Direto do Forno: Quilombo – Itankale [2019]
O grupo paulista Quilombo é formado por Allan Kallid na guitarra e baixo e Panda Reis na bateria e vocal, a banda lançou ano passado seu primeiro EP, intitulado Itankale, pelo selo Poluição Sonora Records levando seu estilo contestador aos quatro cantos, o qual foi recebido pela Consultoria no formato físico para resenha. No conceito do EP, o disco conta a história do Africano que veio escravizado para o Brasil e precisa se adaptar a uma realidade completamente diferente do que viviam até então. Reis, Príncipes e Rainhas mudaram de vida da noite para o dia, povos que tinham a natureza como sua principal característica passaram a ver sua realidade virada ao avesso. Um povo, uma etnia toda perseguida, torturada, escravizada, estuprada e perseguida até quase seu extermínio e mesmo assim persistente, sobrevivendo e influenciando seus algozes.
Como foi à história do Africano durante e após o cativeiro e como se encontra sua realidade em pleno século XXI, mas não pela visão que conhecemos nos livros e na história caucasiana, escravocrata e racista, que enfiaram goela abaixo isto ao longo dos anos, hoje os africanos estão escrevendo seu passado, sua história, com a veracidade dos reais fatos, pela ótica de quem apanhou, de quem foi acorrentado e arrancado de seu país, de seu povo, pela ótica de quem foi açoitado, espancado e morto nos troncos e caçados nas matas, simplesmente por serem africanos. Assim o Quilombo traz em quase vinte minutos no EP Itankale sua visão de toda essa história, contada por mão negras.
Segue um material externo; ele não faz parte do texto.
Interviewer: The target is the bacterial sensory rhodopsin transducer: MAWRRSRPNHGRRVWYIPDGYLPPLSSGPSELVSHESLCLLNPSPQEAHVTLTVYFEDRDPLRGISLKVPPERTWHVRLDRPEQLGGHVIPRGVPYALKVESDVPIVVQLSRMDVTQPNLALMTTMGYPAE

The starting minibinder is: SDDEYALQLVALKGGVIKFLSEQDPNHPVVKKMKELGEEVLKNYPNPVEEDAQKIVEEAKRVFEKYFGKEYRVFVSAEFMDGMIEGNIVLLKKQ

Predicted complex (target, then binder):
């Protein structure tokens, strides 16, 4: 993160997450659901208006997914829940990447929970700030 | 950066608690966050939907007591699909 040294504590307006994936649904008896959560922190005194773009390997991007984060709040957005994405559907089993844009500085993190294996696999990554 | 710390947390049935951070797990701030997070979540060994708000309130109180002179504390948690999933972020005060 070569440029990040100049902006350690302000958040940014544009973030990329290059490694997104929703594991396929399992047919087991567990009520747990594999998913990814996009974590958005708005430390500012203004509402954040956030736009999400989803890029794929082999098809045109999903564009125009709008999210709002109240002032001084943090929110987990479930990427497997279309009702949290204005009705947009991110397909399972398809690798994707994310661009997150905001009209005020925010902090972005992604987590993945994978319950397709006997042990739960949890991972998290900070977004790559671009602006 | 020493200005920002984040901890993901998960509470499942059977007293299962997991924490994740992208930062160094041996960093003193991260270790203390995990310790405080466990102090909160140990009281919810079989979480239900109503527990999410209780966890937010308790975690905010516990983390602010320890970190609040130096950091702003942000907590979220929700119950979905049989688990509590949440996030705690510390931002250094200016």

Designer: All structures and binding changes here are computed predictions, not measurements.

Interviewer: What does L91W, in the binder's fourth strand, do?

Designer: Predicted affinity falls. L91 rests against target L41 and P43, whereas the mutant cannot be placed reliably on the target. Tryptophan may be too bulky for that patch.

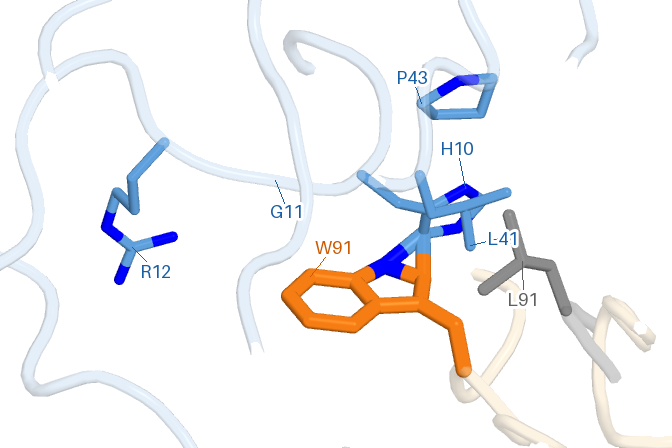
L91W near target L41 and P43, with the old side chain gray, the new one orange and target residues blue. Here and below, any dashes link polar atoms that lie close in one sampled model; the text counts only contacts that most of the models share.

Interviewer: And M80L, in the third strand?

A ideia do grupo é muito boa e justa, porém, musicalmente há uma grande falha ao tentar atingir esse objetivo. Apesar de o EP vir acompanhado com as letras, o gutural de Panda é praticamente impossível de se entender. O que eu curti nas canções foram as introduções, com referências a músicas africanas. Por exemplo, “Melanina” até me animou bastante quando surgiu nas caixas de som, com os vocais africanos, e uma linda melodia de pouco mais de um minuto. O instrumental surgiu destruindo tudo, pancadaria geral, mas não dá para entender nada do que está sendo cantado. Se é português, inglês, russo, mandarim, não faz diferença. É uma massaroca sonora que não me agradou. Os atabaques e agogô, a cargo de Binho Gerônimo, tornam a canção mais compreensível, e aí percebemos que Panda está cantando em português. É um trecho legal da canção, pesadão, com uma guitarra aguda solando ferozmente, mas os vocais podiam estar bem mais claros para passar a mensagem que a banda quer. O encerramento com as percussões e a repetição das notas de guitarra também são interessantes, mas o problema realmente é o vocal.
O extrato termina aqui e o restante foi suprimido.